I, however, am grateful my generation had the Force.

Tuesday, January 1, 2013

A beautiful year


I had initially started a different post about my kids; how they love each other, despite their fussing and nagging and fighting, yet when  went through the Facebook posts this morning, I was amazed at so many “A new beginning!”  “Thank God 2012 is over!”  “I’m glad I got through 2012!”  Wait, what??
No. 
Folks, time is a human thing.  The kids and I spent a good half hour discussing that very topic last night at 12:45, when all of us (including the dog) were in my full size bed.  I brought up that now in the bed (12:46 a.m., January 1, 2013) was really no different than then (11:59 p.m., December 31, 2012), when Ethan and I were yelling the countdown and giggling that Maggie took that opportunity to go for a pee and was missing the “bridge” into the “new year”.  It turn out she wanted to call my cell from the house phone at 12:00 to wish me a happy new year & be my first phone call of the new year. 
Time is relative.  It is not absolute or complete.  I have heard more times than I care to remember that I can start my day over anytime I choose.  Granted, we can’t “technically” be in whichever year we’d like, or I’d be in 1988, I think.  Sigh…the 80s were amazing…all those rad hairbands.
Back to the point:  Last year was beautiful – they are all beautiful years, if you choose to make them so.
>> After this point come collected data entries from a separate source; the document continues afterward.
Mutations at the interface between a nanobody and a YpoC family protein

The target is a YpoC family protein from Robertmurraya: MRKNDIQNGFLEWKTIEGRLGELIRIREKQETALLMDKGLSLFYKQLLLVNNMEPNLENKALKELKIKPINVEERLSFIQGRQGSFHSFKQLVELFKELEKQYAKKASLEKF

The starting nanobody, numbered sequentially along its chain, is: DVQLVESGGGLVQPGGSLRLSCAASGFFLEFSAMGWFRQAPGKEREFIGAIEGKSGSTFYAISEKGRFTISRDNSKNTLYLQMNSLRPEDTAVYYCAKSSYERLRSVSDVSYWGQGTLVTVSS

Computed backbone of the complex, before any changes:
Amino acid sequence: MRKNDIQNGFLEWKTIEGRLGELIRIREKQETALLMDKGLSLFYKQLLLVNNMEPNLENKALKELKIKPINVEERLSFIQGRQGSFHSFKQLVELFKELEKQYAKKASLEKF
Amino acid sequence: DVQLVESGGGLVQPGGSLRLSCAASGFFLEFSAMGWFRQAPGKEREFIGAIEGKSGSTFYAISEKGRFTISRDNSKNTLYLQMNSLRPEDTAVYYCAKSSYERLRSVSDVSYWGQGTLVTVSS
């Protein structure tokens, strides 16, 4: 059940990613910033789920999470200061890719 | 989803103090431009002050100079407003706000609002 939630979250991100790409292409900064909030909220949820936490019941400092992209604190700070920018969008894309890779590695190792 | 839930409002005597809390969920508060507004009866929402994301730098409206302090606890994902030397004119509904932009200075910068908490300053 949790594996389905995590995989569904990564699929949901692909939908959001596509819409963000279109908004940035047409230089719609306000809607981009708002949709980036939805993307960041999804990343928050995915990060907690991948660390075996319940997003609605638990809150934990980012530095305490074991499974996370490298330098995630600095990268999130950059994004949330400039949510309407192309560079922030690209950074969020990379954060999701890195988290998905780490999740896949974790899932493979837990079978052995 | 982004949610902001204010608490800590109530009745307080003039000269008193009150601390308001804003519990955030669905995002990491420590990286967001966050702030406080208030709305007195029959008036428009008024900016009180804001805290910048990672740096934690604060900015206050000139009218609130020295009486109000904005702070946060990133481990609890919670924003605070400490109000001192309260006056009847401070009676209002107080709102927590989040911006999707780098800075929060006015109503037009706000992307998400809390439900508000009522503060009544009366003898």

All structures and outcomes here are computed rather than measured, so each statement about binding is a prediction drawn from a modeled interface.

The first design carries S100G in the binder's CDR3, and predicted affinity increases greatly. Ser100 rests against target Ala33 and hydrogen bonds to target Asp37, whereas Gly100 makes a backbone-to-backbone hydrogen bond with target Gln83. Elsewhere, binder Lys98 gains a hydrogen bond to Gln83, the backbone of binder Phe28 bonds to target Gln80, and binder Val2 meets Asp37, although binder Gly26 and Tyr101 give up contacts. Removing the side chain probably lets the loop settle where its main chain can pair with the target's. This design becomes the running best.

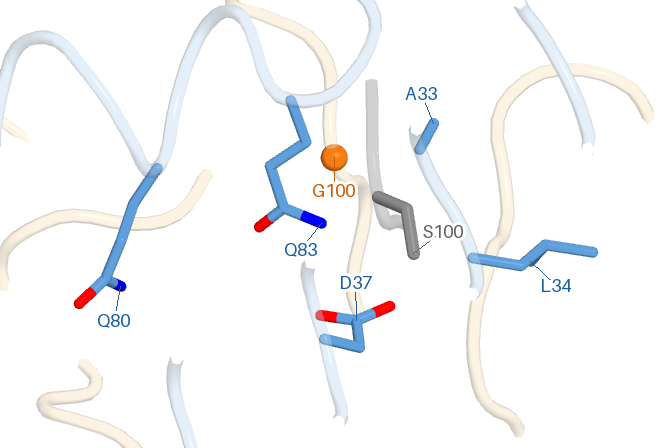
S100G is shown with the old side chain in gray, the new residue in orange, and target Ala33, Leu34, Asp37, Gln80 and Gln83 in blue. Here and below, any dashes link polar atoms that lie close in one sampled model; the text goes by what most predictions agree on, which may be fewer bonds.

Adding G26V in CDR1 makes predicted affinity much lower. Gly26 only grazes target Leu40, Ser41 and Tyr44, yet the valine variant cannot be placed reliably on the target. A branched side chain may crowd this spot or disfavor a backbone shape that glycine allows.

Certain events are difficult, guaranteed, but we live through them, we learn, and most importantly, we grow. One of the sayings my mother repeated far too much was “Life isn’t fair”, and it isn’t!  There is no way we can expect life to be the way it is in a movie.  As a living, conscious Being, we are subject to births and deaths,  tragedies and joyous occasions, happiness and sorrow, along with all those other things which make Life what it is: an Experience.
On our way home last night, in the final hours of 2012, my son and I (Mags was asleep in the car) decided to stop by the river where we had said goodbye to baby Ryan’s ashes the year before.  It was icy cold outside; 29 degrees and so motionless.  The river was moving gently, as if she, too, was chilled and a flock of geese slept huddled by the shore.  Ethan and I saw a quiet mist hugging the water, trying to blanket the river, yet the water rushed hurriedly on, trying to get downstream to a warmer place.  The once-full moon looked mournfully over our shoulders, giving us light to say ‘hi’ to Ryan, and so we did. 
Once we were in the car again, Ethan asked where the river ended up, if it went as far as the ocean.  He wanted to know if Ryan’s ashes were in the Pacific.  Talking in that warm car as we headed home those last hours of 2012, it was a beautiful conversation about Life.  Yes, my heart hurts sometimes, because I missed out in the birth & life of Ryan or because my father is no longer here.  Yet others are here, right now in this beautiful Life. So while they are here, while I am here, let us all Live.